Strategic context and operational challenges
The company’s reversal into losses is a setback after Emami acquired a majority stake as part of its strategy to strengthen a digital-first and premium men’s grooming play. The results highlight the challenge of scaling a direct-to-consumer (D2C) business sustainably: aggressive customer acquisition and discounting can drive top-line visibility but may erode unit economics.
Company disclosures indicate acquisition costs were high during FY25, with reports that the business spent more than a rupee to generate a rupee of revenue. That dynamic underscores the need to rebalance marketing intensity with improvements in retention, conversion efficiency and pricing.
Liquidity, outlook and industry prospects
At year-end the company held modest cash and bank balances and maintained current assets that provide some operational cushion. Nonetheless, continued losses would constrain flexibility if revenue recovery does not materialise in the near term.

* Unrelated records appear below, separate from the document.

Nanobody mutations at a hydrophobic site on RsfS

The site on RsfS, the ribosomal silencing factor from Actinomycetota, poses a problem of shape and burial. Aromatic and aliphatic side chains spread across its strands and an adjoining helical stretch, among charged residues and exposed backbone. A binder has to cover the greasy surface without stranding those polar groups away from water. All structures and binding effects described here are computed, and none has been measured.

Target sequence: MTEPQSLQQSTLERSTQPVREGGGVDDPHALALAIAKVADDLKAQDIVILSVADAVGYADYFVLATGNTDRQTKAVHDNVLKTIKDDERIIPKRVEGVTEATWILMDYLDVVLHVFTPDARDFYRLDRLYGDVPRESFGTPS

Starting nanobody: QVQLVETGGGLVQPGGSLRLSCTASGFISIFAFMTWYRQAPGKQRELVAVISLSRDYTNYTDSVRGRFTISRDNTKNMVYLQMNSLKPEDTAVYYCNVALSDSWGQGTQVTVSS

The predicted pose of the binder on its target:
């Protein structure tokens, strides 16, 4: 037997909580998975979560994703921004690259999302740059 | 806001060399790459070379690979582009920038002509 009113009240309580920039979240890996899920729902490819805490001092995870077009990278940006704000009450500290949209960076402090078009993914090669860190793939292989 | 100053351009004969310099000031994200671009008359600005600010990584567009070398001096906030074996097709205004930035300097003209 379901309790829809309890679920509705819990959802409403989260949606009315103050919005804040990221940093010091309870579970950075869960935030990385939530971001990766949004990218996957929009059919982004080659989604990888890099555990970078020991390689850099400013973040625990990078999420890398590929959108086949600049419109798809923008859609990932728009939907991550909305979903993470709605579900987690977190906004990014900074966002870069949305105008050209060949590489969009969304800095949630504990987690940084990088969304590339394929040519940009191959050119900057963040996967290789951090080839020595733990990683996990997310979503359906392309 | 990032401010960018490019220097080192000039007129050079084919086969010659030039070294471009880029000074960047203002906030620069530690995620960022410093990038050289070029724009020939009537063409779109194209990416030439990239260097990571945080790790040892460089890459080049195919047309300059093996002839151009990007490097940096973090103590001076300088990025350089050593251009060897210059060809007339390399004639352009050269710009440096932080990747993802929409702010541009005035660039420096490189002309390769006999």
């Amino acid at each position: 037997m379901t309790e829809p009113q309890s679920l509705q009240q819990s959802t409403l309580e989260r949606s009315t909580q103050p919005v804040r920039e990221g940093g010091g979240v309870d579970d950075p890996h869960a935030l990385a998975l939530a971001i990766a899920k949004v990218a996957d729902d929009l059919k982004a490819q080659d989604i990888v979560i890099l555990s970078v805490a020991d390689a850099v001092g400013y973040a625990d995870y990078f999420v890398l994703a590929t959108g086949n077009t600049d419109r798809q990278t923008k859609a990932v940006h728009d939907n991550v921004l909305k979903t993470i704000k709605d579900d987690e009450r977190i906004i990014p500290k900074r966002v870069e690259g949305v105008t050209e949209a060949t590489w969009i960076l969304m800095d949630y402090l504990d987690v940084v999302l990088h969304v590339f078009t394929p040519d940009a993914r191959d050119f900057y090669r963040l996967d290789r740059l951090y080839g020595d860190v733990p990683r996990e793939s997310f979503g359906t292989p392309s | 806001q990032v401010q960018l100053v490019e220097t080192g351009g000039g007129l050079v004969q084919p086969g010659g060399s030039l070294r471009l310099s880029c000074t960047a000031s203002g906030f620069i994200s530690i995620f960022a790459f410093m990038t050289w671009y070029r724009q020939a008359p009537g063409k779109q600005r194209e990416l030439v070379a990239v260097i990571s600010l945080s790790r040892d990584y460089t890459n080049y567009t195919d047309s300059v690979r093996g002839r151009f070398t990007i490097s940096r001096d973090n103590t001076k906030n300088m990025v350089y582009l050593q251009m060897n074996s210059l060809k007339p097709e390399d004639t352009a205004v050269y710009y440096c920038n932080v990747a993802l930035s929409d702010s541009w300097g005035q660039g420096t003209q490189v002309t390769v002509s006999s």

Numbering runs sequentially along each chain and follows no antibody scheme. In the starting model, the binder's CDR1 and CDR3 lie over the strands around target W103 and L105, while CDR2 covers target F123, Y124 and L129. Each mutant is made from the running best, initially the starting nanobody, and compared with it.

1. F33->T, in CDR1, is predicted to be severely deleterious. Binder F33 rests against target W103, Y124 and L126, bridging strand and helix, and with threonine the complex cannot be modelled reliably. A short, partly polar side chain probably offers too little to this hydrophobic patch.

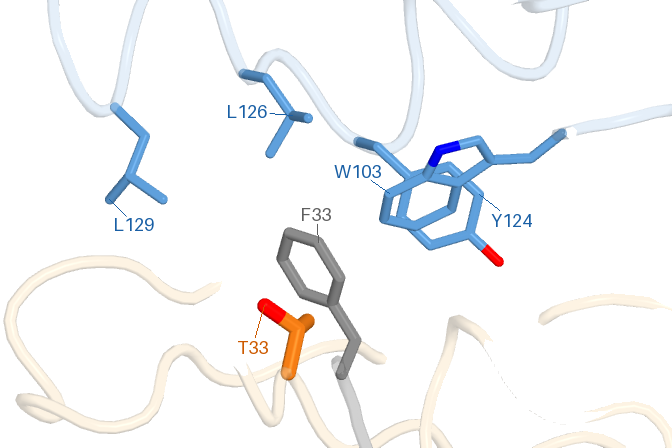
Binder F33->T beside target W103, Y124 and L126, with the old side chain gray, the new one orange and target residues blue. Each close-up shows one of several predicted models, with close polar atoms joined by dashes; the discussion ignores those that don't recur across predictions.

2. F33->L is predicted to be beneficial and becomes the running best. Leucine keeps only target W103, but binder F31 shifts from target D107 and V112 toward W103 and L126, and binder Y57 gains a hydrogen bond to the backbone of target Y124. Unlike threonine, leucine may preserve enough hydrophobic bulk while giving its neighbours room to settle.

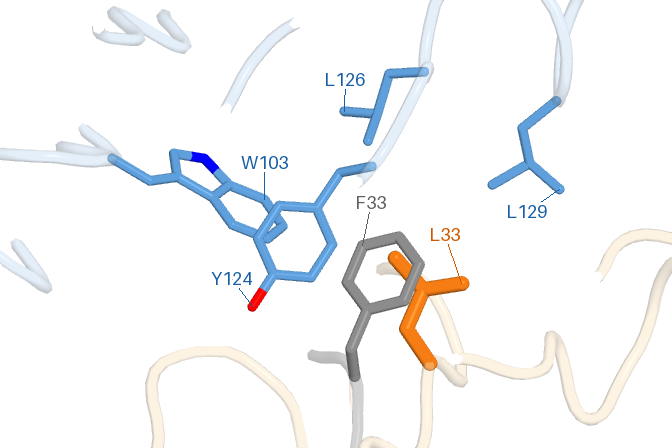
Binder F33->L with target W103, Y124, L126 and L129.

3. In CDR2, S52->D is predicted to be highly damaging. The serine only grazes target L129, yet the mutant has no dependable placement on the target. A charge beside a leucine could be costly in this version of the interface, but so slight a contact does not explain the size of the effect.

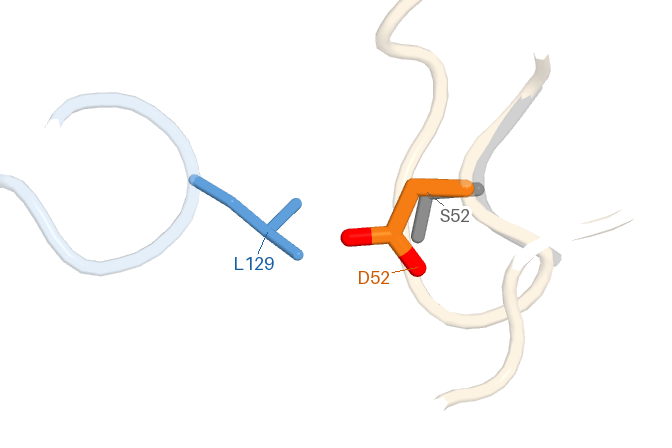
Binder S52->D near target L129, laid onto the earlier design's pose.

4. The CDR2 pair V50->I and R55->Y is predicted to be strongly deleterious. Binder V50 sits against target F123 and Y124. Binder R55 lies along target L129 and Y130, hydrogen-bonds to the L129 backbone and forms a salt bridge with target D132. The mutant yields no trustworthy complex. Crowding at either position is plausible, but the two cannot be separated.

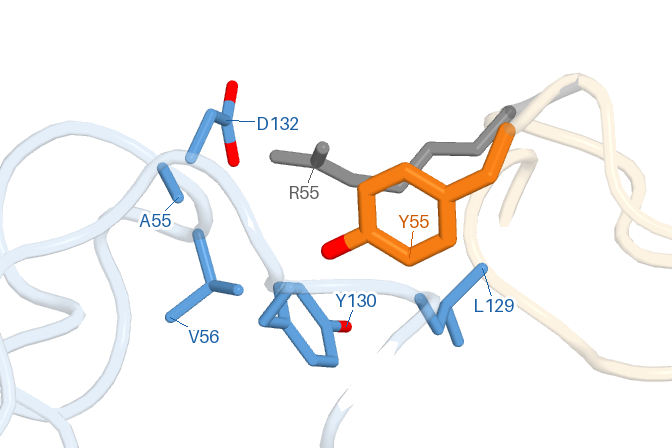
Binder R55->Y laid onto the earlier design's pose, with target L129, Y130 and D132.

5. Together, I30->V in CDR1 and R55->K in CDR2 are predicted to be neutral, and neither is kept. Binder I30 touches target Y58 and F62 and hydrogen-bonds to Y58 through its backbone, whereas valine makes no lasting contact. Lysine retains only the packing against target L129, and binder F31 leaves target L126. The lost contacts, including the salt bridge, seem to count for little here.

Industry analysts remain broadly positive on the long-term prospects for men’s grooming in India, citing rising awareness, urban consumption trends and growing disposable incomes among younger cohorts. Still, sustainable growth for D2C brands is likely to require sharper product innovation, a calibrated offline presence to broaden reach, and disciplined marketing spend.
For Emami and The Man Company, FY26 will likely focus on stabilising revenues, optimizing customer-acquisition costs and restoring profitability — metrics closely watched by investors and sector observers alike.